SR: It is very hard to tell. Viruses mutate all the time as part of their replication process. It’s very difficult to detect significant mutations that really change the behaviour of a virus.
·       Is this virus any more or less dangerous than seasonal flu?
SR: We don’t know. We are concerned that it is more dangerous than the 2009 strain of influenza, which was milder than other influenza pandemics. One way to think about this is the difference between case fatality rate and infection fatality rate. Very roughly speaking case fatality rate (CFR) is the number of deaths per confirmed cases of the virus (so in this example people who have gone to a doctor or a hospital and had a confirmed diagnosis of the virus). Infection fatality rate (IFR) is the number of deaths of all the people who have been infected.
·       Why is the difference between IFR and CFR important?
JT: If the majority of people who get infected with the virus do not have severe enough illness to need to go to hospital or the Doctor, then the case fatality rate will be higher than the infection fatality rate and the disease will be less serious than it appears. Essentially clinical cases, those that require medical assistance is the tip of an iceberg and the question is how big is the underlying iceberg? If most people infected don’t develop any symptoms, then it is a mild disease, if most people infected need hospitalisation, it is a cause for concern.
·       Why don’t our existing vaccines or antiviral drugs work?
JT: Vaccines work by training your immune system to recognise specific features (called antigens) of the virus it is protecting you against. Since this is a new virus, which looks different to other viruses and has different antigens, current vaccines cannot provide protection.
JT speaking to Professor Robin Shattock (Imperial College London). Vaccines take time to manufacture, even with our best new platforms, any new vaccine takes at least 3 months to manufacture enough material to test in people for safety. It is then a big step from there to manufacture enough doses of vaccine to cover the world population.
Likewise, antiviral drugs target key components of the viral replication. They have been developed for other families of viruses and so are not necessarily specific enough to inhibit the coronaviruses.
·       Is there anything people can do to reduce their risk: for example wearing facemasks or washing hands?
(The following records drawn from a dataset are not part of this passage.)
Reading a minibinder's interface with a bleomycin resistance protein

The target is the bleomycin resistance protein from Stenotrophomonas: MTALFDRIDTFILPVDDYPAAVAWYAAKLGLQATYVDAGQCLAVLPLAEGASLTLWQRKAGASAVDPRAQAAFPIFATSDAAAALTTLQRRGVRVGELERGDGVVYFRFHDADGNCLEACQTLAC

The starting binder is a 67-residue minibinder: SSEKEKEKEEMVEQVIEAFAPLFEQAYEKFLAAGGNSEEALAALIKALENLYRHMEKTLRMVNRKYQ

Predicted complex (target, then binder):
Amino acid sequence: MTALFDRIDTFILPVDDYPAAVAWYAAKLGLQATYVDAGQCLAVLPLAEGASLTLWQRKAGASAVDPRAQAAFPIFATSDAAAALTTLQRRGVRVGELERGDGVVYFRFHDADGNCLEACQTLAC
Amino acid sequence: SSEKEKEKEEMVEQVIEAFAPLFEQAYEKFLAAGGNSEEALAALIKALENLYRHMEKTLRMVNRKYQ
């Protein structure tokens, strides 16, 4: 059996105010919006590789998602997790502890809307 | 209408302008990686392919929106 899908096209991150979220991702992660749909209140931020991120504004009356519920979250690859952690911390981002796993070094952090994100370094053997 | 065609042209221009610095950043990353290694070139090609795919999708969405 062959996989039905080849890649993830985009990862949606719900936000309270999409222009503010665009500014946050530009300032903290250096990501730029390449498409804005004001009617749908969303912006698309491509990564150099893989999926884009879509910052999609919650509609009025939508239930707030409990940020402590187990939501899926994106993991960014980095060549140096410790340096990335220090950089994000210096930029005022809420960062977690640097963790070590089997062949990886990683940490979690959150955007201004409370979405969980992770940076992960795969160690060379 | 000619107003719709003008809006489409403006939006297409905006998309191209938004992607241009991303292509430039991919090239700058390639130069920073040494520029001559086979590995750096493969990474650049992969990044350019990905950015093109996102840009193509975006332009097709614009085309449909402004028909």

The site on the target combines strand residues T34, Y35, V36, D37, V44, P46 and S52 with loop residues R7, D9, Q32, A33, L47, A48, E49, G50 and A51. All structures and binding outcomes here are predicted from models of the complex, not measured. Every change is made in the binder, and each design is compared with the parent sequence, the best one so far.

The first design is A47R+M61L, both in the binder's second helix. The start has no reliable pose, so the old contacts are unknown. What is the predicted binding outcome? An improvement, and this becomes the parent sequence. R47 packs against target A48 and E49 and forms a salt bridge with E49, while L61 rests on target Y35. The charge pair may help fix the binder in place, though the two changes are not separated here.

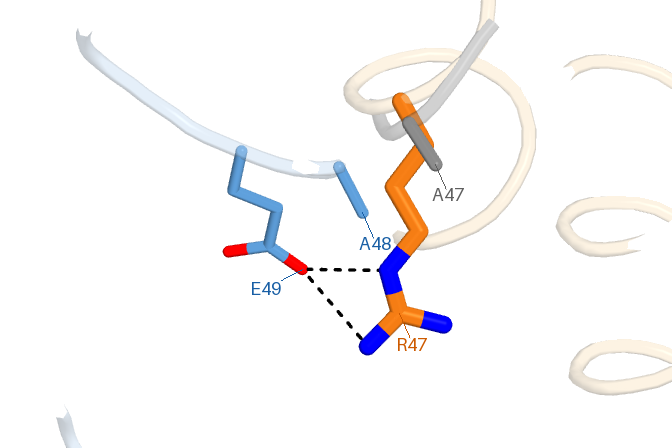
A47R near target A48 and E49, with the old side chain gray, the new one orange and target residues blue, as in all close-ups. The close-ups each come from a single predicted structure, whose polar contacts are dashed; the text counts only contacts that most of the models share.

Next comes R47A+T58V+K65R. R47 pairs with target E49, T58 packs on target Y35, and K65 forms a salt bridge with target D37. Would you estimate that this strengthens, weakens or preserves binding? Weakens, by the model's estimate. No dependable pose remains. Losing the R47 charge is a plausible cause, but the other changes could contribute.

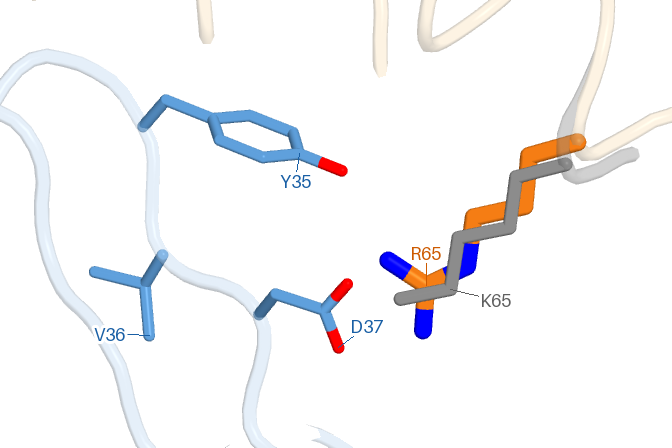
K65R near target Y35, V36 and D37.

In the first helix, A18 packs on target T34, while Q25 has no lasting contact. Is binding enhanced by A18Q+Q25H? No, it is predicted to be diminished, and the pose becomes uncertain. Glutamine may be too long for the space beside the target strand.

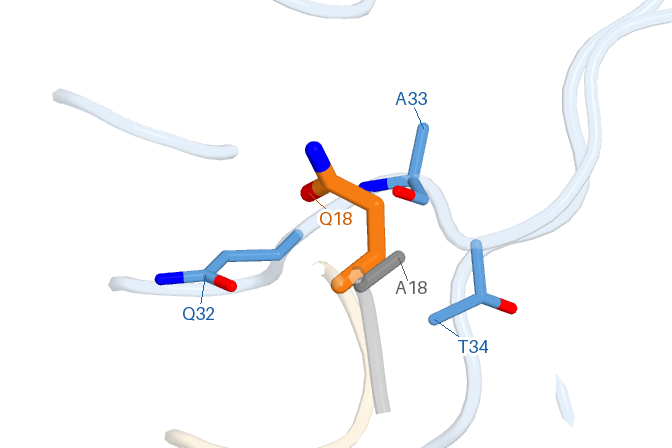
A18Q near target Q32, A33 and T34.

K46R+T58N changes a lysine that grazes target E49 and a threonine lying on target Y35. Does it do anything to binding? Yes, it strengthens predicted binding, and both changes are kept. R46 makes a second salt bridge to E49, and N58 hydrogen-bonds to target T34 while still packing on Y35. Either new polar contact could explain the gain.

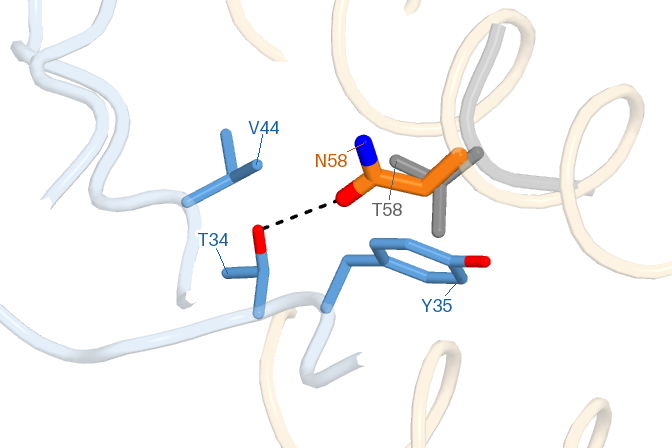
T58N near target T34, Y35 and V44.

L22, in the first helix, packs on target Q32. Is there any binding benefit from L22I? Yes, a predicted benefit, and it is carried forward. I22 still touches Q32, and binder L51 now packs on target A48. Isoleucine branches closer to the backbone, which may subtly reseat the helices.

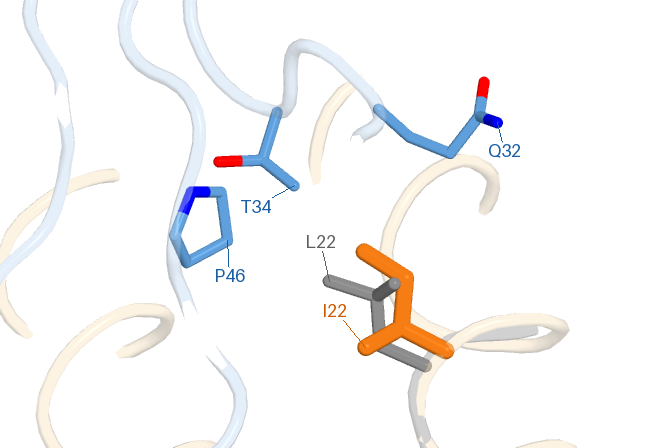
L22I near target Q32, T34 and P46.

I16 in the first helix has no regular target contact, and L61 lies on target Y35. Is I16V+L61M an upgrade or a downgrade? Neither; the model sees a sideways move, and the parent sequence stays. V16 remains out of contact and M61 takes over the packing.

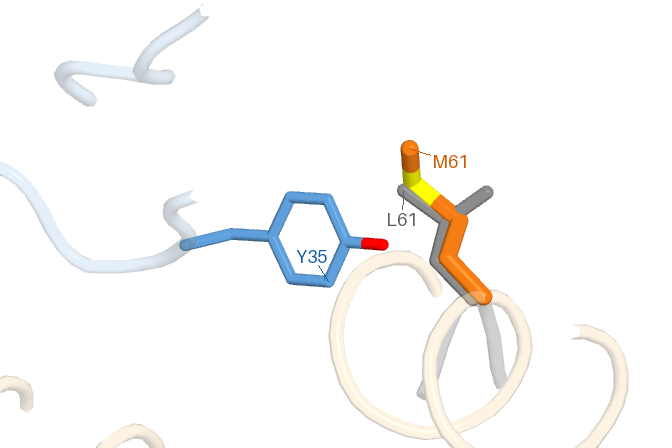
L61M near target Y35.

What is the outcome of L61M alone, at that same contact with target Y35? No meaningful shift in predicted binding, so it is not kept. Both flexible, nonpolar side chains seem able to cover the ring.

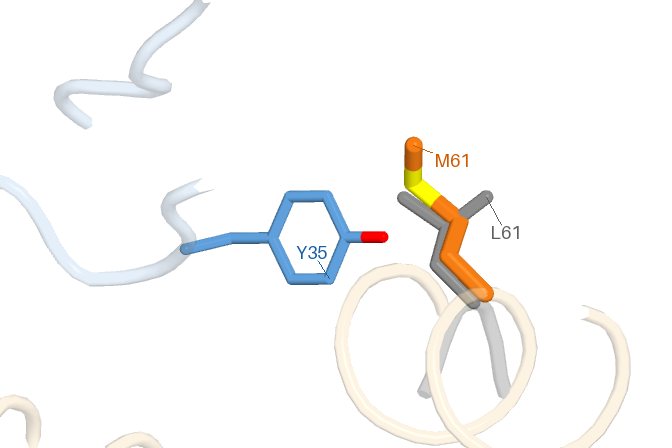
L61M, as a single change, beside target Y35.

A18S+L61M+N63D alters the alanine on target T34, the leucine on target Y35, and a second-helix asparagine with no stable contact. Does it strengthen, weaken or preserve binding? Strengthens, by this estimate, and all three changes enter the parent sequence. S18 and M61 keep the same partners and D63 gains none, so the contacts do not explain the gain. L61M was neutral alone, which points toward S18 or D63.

JT: Masks are important in clinical settings when properly used, however they have little value for the general public. Handwashing and reducing contact from hands to face can be helpful, as this helps stop the spread of the virus through respiratory droplets from coughs and sneezes.
·       Will the quarantine in Wuhan work?
SR: It is an unprecedented step, so we have no evidence either way. But it is a strong statement from the government and this will increase the awareness of the infection and therefore reduce spread.